### REQUIREMENT
Please retype every entry as written, and keep the pictures out.

### SUPPLIED INFORMATION

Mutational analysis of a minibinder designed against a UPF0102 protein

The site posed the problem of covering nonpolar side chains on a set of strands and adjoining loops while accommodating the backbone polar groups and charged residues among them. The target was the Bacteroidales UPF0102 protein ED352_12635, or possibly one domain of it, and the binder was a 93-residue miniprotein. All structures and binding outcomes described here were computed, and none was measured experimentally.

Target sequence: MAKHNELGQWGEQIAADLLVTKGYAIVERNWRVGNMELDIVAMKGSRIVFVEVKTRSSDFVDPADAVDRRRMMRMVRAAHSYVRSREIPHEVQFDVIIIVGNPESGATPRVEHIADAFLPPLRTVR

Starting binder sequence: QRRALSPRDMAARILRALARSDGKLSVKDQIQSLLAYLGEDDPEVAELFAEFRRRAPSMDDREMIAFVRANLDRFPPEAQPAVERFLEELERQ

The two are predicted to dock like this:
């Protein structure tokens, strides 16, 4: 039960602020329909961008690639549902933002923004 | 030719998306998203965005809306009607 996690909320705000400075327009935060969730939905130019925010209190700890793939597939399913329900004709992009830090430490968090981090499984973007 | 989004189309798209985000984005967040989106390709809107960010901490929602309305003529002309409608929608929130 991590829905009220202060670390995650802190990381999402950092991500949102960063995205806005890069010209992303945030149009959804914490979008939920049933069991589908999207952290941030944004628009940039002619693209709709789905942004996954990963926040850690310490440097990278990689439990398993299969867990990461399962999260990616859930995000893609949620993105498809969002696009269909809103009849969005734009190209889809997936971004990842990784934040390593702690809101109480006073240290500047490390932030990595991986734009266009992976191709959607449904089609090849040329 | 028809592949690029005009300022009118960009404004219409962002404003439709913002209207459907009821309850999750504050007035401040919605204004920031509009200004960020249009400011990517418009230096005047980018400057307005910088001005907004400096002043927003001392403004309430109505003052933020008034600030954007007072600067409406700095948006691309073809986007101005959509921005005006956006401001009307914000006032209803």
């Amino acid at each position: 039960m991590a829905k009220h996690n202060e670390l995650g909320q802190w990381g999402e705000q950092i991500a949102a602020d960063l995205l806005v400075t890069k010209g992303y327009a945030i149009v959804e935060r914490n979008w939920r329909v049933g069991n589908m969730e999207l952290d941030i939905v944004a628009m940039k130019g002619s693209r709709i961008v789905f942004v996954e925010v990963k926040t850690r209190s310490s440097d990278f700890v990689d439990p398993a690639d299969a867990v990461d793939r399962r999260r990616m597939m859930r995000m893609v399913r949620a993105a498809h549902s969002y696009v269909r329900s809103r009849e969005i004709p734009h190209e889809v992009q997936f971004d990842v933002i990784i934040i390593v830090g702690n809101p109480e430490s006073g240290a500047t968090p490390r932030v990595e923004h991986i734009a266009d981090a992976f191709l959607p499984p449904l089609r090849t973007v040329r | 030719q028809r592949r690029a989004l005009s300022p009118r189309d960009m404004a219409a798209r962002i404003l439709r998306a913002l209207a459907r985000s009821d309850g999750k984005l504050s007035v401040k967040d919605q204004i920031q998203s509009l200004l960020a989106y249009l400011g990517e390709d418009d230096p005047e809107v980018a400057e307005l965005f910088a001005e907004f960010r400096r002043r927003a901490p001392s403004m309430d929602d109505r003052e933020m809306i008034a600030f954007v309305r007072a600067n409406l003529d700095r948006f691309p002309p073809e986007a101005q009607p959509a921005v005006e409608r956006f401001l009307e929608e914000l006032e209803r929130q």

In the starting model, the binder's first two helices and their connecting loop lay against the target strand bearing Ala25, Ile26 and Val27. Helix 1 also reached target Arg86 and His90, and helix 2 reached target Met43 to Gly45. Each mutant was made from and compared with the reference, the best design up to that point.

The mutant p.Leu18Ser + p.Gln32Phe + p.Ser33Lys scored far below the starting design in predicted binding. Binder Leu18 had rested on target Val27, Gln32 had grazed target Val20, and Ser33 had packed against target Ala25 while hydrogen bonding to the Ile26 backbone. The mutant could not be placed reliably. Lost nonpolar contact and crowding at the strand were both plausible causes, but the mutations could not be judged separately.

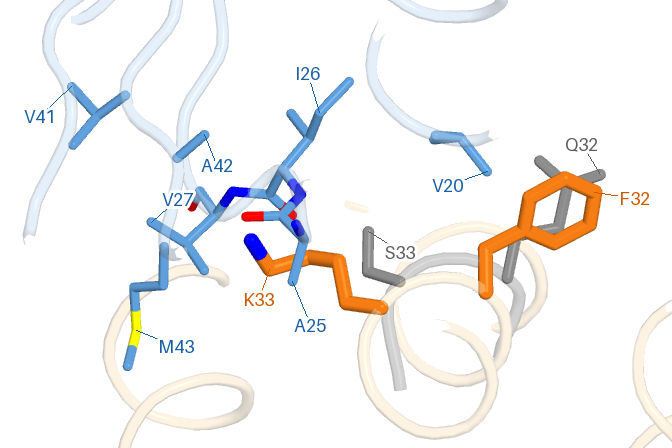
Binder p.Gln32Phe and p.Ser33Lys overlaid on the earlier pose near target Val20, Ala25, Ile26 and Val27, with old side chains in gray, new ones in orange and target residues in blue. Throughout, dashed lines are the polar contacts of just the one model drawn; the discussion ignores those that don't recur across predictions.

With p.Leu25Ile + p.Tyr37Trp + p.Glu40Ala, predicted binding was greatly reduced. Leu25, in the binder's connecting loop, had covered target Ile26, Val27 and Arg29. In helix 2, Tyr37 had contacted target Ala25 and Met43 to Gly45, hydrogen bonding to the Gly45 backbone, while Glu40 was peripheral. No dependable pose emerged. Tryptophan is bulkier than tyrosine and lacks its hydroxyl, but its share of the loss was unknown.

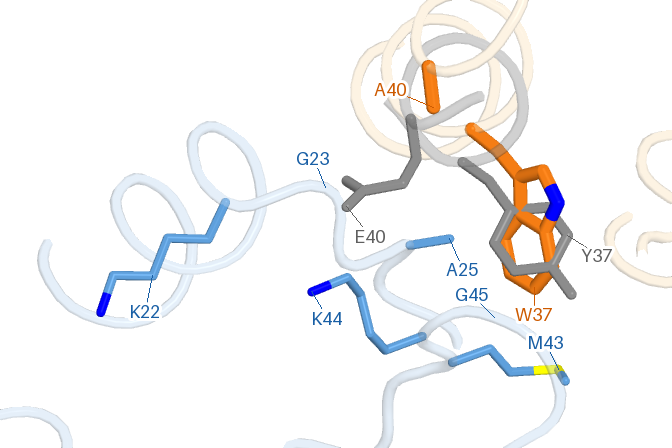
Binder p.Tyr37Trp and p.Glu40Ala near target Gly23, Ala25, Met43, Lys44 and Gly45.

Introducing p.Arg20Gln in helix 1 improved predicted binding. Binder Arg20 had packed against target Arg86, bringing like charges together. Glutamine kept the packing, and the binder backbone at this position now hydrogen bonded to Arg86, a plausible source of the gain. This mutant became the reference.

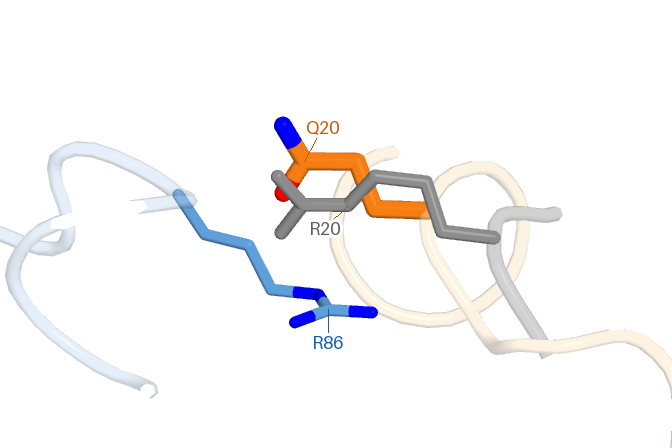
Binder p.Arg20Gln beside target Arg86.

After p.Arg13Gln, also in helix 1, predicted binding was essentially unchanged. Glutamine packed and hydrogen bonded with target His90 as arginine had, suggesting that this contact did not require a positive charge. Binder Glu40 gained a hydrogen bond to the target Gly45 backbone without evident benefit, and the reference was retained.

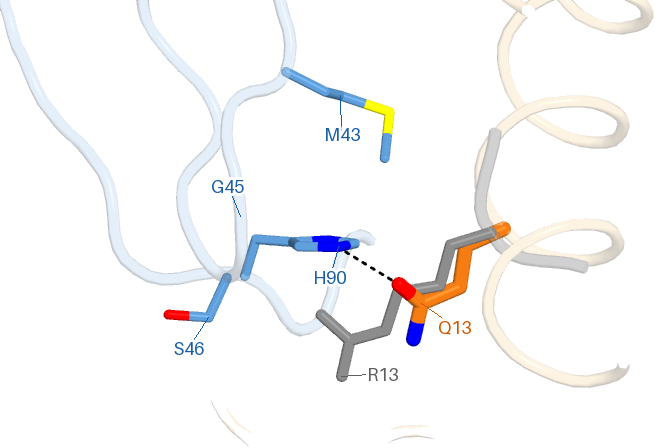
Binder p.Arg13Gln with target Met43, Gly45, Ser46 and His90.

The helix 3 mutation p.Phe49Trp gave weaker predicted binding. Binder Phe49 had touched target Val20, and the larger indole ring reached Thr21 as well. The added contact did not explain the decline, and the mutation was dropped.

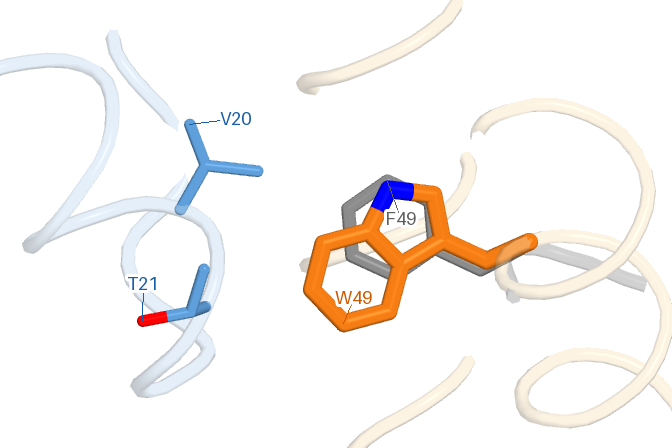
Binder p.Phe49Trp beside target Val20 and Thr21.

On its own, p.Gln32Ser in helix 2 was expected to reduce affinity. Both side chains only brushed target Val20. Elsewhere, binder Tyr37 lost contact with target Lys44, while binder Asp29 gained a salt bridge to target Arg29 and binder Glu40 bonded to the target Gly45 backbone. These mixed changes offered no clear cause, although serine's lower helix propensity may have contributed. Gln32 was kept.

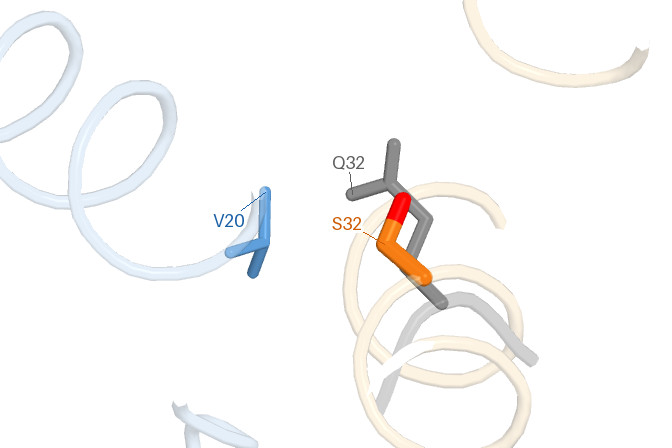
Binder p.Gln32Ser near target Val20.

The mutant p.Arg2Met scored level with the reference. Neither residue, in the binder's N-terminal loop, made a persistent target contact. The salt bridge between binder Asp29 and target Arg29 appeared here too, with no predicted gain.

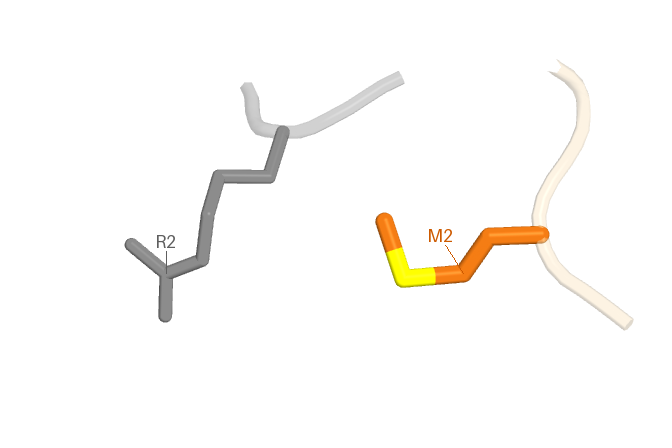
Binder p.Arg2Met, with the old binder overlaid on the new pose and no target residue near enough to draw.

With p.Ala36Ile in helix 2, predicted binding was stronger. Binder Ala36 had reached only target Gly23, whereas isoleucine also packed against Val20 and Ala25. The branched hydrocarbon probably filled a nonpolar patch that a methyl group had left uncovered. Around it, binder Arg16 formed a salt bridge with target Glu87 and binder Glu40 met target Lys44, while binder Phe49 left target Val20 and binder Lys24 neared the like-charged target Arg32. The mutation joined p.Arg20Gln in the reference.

### ANSWER TO THE EXERCISE
Mutational analysis of a minibinder designed against a UPF0102 protein

The site posed the problem of covering nonpolar side chains on a set of strands and adjoining loops while accommodating the backbone polar groups and charged residues among them. The target was the Bacteroidales UPF0102 protein ED352_12635, or possibly one domain of it, and the binder was a 93-residue miniprotein. All structures and binding outcomes described here were computed, and none was measured experimentally.

Target sequence: MAKHNELGQWGEQIAADLLVTKGYAIVERNWRVGNMELDIVAMKGSRIVFVEVKTRSSDFVDPADAVDRRRMMRMVRAAHSYVRSREIPHEVQFDVIIIVGNPESGATPRVEHIADAFLPPLRTVR

Starting binder sequence: QRRALSPRDMAARILRALARSDGKLSVKDQIQSLLAYLGEDDPEVAELFAEFRRRAPSMDDREMIAFVRANLDRFPPEAQPAVERFLEELERQ

The two are predicted to dock like this:
């Protein structure tokens, strides 16, 4: 039960602020329909961008690639549902933002923004 | 030719998306998203965005809306009607 996690909320705000400075327009935060969730939905130019925010209190700890793939597939399913329900004709992009830090430490968090981090499984973007 | 989004189309798209985000984005967040989106390709809107960010901490929602309305003529002309409608929608929130 991590829905009220202060670390995650802190990381999402950092991500949102960063995205806005890069010209992303945030149009959804914490979008939920049933069991589908999207952290941030944004628009940039002619693209709709789905942004996954990963926040850690310490440097990278990689439990398993299969867990990461399962999260990616859930995000893609949620993105498809969002696009269909809103009849969005734009190209889809997936971004990842990784934040390593702690809101109480006073240290500047490390932030990595991986734009266009992976191709959607449904089609090849040329 | 028809592949690029005009300022009118960009404004219409962002404003439709913002209207459907009821309850999750504050007035401040919605204004920031509009200004960020249009400011990517418009230096005047980018400057307005910088001005907004400096002043927003001392403004309430109505003052933020008034600030954007007072600067409406700095948006691309073809986007101005959509921005005006956006401001009307914000006032209803």
């Amino acid at each position: 039960m991590a829905k009220h996690n202060e670390l995650g909320q802190w990381g999402e705000q950092i991500a949102a602020d960063l995205l806005v400075t890069k010209g992303y327009a945030i149009v959804e935060r914490n979008w939920r329909v049933g069991n589908m969730e999207l952290d941030i939905v944004a628009m940039k130019g002619s693209r709709i961008v789905f942004v996954e925010v990963k926040t850690r209190s310490s440097d990278f700890v990689d439990p398993a690639d299969a867990v990461d793939r399962r999260r990616m597939m859930r995000m893609v399913r949620a993105a498809h549902s969002y696009v269909r329900s809103r009849e969005i004709p734009h190209e889809v992009q997936f971004d990842v933002i990784i934040i390593v830090g702690n809101p109480e430490s006073g240290a500047t968090p490390r932030v990595e923004h991986i734009a266009d981090a992976f191709l959607p499984p449904l089609r090849t973007v040329r | 030719q028809r592949r690029a989004l005009s300022p009118r189309d960009m404004a219409a798209r962002i404003l439709r998306a913002l209207a459907r985000s009821d309850g999750k984005l504050s007035v401040k967040d919605q204004i920031q998203s509009l200004l960020a989106y249009l400011g990517e390709d418009d230096p005047e809107v980018a400057e307005l965005f910088a001005e907004f960010r400096r002043r927003a901490p001392s403004m309430d929602d109505r003052e933020m809306i008034a600030f954007v309305r007072a600067n409406l003529d700095r948006f691309p002309p073809e986007a101005q009607p959509a921005v005006e409608r956006f401001l009307e929608e914000l006032e209803r929130q």

In the starting model, the binder's first two helices and their connecting loop lay against the target strand bearing Ala25, Ile26 and Val27. Helix 1 also reached target Arg86 and His90, and helix 2 reached target Met43 to Gly45. Each mutant was made from and compared with the reference, the best design up to that point.

The mutant p.Leu18Ser + p.Gln32Phe + p.Ser33Lys scored far below the starting design in predicted binding. Binder Leu18 had rested on target Val27, Gln32 had grazed target Val20, and Ser33 had packed against target Ala25 while hydrogen bonding to the Ile26 backbone. The mutant could not be placed reliably. Lost nonpolar contact and crowding at the strand were both plausible causes, but the mutations could not be judged separately.

Binder p.Gln32Phe and p.Ser33Lys overlaid on the earlier pose near target Val20, Ala25, Ile26 and Val27, with old side chains in gray, new ones in orange and target residues in blue. Throughout, dashed lines are the polar contacts of just the one model drawn; the discussion ignores those that don't recur across predictions.

With p.Leu25Ile + p.Tyr37Trp + p.Glu40Ala, predicted binding was greatly reduced. Leu25, in the binder's connecting loop, had covered target Ile26, Val27 and Arg29. In helix 2, Tyr37 had contacted target Ala25 and Met43 to Gly45, hydrogen bonding to the Gly45 backbone, while Glu40 was peripheral. No dependable pose emerged. Tryptophan is bulkier than tyrosine and lacks its hydroxyl, but its share of the loss was unknown.

Binder p.Tyr37Trp and p.Glu40Ala near target Gly23, Ala25, Met43, Lys44 and Gly45.

Introducing p.Arg20Gln in helix 1 improved predicted binding. Binder Arg20 had packed against target Arg86, bringing like charges together. Glutamine kept the packing, and the binder backbone at this position now hydrogen bonded to Arg86, a plausible source of the gain. This mutant became the reference.

Binder p.Arg20Gln beside target Arg86.

After p.Arg13Gln, also in helix 1, predicted binding was essentially unchanged. Glutamine packed and hydrogen bonded with target His90 as arginine had, suggesting that this contact did not require a positive charge. Binder Glu40 gained a hydrogen bond to the target Gly45 backbone without evident benefit, and the reference was retained.

Binder p.Arg13Gln with target Met43, Gly45, Ser46 and His90.

The helix 3 mutation p.Phe49Trp gave weaker predicted binding. Binder Phe49 had touched target Val20, and the larger indole ring reached Thr21 as well. The added contact did not explain the decline, and the mutation was dropped.

Binder p.Phe49Trp beside target Val20 and Thr21.

On its own, p.Gln32Ser in helix 2 was expected to reduce affinity. Both side chains only brushed target Val20. Elsewhere, binder Tyr37 lost contact with target Lys44, while binder Asp29 gained a salt bridge to target Arg29 and binder Glu40 bonded to the target Gly45 backbone. These mixed changes offered no clear cause, although serine's lower helix propensity may have contributed. Gln32 was kept.

Binder p.Gln32Ser near target Val20.

The mutant p.Arg2Met scored level with the reference. Neither residue, in the binder's N-terminal loop, made a persistent target contact. The salt bridge between binder Asp29 and target Arg29 appeared here too, with no predicted gain.

Binder p.Arg2Met, with the old binder overlaid on the new pose and no target residue near enough to draw.

With p.Ala36Ile in helix 2, predicted binding was stronger. Binder Ala36 had reached only target Gly23, whereas isoleucine also packed against Val20 and Ala25. The branched hydrocarbon probably filled a nonpolar patch that a methyl group had left uncovered. Around it, binder Arg16 formed a salt bridge with target Glu87 and binder Glu40 met target Lys44, while binder Phe49 left target Val20 and binder Lys24 neared the like-charged target Arg32. The mutation joined p.Arg20Gln in the reference.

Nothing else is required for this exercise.